We got a set of injectors in yesterday for repair. The customer has been running a 50/50 mix of WVO and pump diesel for some time now and said that one injector went out about 3 weeks ago, and then two more last week, so he parked the truck and called us. The engine has around 250,000 miles, so the injectors show the normal wear from that, but what we found when we disassembled them was beyond belief.
All the parts of the injector that are in contact with the fuel: the nozzle body, piston & spring, plunger and barrel, fuel metering plates and the nozzle assembly look like they have been sand blasted, there is so much metal eaten away.

There was some sort of extremely caustic or acidic agent in some of the WVO that has eaten several thousandths of an inch off all of the parts that contact the fuel in just a few days, or a week at the most.
Understand that most of these parts are made to tolerances of one ten-thausandth or even just a few hundred-thousandths of an inch, so losing several thousandth of an inch means that most of the injector is completely destroyed. Also, they are made out of very high grade, hardened tool steel, so we're not talking about some cheap pot metal getting eaten up by some Spic and Span or some Fantastic or Lysol. I'm guessing that the restaurant cleaned out the fryalators with a major dose of caustic soda or equivalent--but this damage is after mixing with 10-20 gallons of oil and then diluting it further with 50% diesel!
I've seen many injectors with water damage, 2 sets with gasoline damage, and several sets out of burned engines, but this set is 10 times worse than any of these--they may not be rebuildable--and even then it may be cheaper for the customer to purchase 8 brand new alliant power injectors at $225 + tax apiece.
I was able to get a small sample of fuel from one of the injectors and hope to get some Ph test strips Wednesday to find out at least whether it was alkaline or acidic, but in light of what its going to cost to repair these injectors I highly recommend that everyone who is running WVO get a Ph test kit and test every batch they use.
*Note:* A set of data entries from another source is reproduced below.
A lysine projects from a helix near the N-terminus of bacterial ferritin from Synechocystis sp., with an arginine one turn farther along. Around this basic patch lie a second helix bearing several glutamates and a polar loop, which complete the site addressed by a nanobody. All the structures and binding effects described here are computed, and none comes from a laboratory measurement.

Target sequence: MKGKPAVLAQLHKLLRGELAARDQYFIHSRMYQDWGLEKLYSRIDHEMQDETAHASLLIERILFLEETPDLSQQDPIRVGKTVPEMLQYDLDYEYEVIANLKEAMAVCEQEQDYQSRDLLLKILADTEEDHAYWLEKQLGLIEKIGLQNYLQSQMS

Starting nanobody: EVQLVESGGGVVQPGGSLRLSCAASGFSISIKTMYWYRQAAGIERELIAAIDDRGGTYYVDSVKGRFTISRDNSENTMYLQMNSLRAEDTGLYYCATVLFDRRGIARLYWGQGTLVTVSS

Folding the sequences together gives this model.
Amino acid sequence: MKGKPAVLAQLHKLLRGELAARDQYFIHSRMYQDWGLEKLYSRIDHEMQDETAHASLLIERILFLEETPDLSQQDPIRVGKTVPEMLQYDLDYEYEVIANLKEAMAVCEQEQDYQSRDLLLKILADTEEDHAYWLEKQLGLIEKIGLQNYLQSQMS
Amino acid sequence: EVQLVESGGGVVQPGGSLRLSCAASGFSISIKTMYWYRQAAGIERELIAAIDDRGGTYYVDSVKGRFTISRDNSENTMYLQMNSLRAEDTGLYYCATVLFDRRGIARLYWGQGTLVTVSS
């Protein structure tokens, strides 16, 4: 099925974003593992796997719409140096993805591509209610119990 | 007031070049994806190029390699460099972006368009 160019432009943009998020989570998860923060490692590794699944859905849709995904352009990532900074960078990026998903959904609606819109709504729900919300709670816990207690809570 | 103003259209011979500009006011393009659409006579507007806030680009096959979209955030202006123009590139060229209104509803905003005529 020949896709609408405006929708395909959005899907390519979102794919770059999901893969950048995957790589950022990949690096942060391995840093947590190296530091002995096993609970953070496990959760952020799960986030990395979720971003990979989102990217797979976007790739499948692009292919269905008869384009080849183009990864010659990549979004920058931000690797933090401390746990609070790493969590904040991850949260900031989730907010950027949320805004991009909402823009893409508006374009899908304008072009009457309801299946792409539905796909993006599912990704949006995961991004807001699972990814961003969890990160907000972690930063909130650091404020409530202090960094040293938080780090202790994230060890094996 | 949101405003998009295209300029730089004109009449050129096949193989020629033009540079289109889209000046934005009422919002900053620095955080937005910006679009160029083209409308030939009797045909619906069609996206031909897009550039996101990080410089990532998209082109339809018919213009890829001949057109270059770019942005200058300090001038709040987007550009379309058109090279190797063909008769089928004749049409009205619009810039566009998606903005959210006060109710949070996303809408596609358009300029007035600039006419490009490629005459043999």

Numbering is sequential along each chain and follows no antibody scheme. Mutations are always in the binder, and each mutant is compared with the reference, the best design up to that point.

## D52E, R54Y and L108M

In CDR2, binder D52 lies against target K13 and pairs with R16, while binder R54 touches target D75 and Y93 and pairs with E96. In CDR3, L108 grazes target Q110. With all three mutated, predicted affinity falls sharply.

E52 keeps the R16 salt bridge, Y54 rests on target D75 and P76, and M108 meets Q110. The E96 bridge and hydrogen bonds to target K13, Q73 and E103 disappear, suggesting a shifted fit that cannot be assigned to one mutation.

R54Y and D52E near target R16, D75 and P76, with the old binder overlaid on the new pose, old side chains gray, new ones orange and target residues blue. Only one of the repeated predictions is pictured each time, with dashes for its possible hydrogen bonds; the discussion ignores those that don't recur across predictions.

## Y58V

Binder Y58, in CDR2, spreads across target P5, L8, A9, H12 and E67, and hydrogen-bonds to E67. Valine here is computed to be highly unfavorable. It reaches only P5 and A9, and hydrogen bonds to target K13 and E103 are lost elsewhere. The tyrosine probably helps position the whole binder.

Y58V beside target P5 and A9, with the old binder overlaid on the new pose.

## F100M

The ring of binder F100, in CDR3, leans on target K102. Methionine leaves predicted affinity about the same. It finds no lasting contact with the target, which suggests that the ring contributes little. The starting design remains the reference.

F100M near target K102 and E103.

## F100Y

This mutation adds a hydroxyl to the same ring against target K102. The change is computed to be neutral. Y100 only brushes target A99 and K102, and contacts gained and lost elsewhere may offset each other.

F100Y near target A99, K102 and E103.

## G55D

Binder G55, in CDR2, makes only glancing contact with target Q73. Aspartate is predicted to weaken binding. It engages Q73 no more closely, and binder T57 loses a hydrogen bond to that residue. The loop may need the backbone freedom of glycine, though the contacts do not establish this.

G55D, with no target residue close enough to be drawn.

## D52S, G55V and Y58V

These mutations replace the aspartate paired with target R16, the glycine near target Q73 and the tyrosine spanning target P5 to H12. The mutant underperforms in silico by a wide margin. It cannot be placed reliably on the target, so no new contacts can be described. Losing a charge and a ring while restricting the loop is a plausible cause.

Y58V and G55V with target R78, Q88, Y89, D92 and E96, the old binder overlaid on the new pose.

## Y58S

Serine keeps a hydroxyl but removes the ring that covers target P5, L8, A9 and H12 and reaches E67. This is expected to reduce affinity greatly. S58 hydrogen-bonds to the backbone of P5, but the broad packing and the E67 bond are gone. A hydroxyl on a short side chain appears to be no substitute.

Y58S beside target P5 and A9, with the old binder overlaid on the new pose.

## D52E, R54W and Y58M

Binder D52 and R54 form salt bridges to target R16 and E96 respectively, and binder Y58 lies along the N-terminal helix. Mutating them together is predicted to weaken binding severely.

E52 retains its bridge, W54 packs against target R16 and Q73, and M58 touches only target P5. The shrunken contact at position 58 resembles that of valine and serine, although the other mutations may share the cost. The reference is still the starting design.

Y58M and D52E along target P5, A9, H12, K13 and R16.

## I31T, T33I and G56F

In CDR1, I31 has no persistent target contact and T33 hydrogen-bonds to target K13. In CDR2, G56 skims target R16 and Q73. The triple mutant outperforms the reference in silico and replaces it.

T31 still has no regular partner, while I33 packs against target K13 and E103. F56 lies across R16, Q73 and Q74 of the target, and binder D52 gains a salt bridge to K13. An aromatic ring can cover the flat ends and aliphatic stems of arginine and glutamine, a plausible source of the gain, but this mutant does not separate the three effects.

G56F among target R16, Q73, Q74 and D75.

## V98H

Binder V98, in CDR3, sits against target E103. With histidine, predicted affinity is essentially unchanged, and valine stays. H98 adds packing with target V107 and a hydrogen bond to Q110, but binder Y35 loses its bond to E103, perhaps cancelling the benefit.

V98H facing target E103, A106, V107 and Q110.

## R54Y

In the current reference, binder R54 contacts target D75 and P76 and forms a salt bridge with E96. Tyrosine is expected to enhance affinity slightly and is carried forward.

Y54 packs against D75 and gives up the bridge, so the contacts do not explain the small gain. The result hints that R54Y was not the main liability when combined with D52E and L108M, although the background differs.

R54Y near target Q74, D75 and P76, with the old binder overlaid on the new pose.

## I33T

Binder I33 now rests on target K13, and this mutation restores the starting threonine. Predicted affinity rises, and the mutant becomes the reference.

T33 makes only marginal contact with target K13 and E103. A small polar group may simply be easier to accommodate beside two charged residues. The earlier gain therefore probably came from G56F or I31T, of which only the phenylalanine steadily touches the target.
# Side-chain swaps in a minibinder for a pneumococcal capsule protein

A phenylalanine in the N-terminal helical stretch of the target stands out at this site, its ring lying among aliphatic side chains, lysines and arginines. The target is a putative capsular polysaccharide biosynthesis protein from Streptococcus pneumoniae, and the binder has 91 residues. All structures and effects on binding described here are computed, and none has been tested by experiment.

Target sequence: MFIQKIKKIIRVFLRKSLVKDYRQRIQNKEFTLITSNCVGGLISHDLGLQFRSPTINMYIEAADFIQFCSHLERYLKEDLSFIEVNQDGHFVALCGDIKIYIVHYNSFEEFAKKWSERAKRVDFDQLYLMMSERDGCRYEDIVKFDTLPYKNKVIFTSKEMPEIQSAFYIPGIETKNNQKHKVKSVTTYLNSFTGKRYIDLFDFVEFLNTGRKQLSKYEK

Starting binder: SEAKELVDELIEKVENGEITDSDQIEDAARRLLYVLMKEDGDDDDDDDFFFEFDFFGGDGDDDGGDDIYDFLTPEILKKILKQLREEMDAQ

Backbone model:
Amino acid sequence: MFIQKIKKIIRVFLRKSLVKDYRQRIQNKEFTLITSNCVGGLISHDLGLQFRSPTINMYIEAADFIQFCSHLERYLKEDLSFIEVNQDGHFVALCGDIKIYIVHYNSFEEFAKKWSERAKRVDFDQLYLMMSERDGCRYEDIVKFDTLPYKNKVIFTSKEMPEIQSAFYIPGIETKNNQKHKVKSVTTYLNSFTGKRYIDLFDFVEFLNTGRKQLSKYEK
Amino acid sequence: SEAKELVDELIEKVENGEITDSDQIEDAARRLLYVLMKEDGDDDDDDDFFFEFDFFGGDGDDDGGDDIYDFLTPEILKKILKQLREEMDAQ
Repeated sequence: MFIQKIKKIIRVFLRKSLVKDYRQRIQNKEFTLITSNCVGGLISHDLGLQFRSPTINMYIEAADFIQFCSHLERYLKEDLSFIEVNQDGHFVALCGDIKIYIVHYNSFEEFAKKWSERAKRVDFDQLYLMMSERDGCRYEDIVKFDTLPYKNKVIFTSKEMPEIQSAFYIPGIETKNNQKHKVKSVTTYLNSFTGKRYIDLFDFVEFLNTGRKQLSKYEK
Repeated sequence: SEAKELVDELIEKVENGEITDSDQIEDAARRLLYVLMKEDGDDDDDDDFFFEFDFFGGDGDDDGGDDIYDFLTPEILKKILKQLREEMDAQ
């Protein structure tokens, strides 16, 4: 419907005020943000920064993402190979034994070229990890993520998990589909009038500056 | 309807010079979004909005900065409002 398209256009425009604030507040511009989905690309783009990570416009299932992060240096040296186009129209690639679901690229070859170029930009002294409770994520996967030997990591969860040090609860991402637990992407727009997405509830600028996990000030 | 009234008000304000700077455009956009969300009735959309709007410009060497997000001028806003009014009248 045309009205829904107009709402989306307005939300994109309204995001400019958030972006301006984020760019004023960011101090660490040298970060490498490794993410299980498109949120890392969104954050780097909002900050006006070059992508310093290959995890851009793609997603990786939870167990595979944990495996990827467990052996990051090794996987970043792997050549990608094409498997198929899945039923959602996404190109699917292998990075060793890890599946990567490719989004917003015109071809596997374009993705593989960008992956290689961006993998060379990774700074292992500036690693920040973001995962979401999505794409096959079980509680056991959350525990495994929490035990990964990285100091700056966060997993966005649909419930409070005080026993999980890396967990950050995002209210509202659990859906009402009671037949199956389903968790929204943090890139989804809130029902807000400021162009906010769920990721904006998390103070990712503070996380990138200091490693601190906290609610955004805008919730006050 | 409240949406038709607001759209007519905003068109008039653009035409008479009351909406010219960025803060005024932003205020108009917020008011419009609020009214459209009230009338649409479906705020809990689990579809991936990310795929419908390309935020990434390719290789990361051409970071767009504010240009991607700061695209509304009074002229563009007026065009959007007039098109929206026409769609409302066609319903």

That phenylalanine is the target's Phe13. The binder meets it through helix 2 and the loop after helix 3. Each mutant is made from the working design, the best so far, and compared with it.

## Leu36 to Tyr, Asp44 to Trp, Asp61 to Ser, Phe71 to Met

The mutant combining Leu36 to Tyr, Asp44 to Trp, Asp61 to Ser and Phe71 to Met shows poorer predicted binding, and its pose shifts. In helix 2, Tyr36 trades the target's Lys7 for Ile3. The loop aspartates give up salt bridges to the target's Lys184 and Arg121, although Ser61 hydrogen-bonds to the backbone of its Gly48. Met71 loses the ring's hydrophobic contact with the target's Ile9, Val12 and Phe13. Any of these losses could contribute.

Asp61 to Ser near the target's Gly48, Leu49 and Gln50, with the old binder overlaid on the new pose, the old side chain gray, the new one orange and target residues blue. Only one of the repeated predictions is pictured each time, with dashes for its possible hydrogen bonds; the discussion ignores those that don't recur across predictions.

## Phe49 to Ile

Finally, the customer was triple-filtering the fuel before it ever got to the injectors, so this is not something that you can filter out.

Be careful guys!
__________________
Jonathan
The Swamp Donkey: 1995 F-250 4x4 with 2.5 ton military drivetrain, 49" 14.00x20 Michelins, dual 5-speed trannys feeding NP-205 X-case and 1410/1580 U-joints. Engine & trannys are out getting rebuild #2...hmm...I wonder what I can do to it now?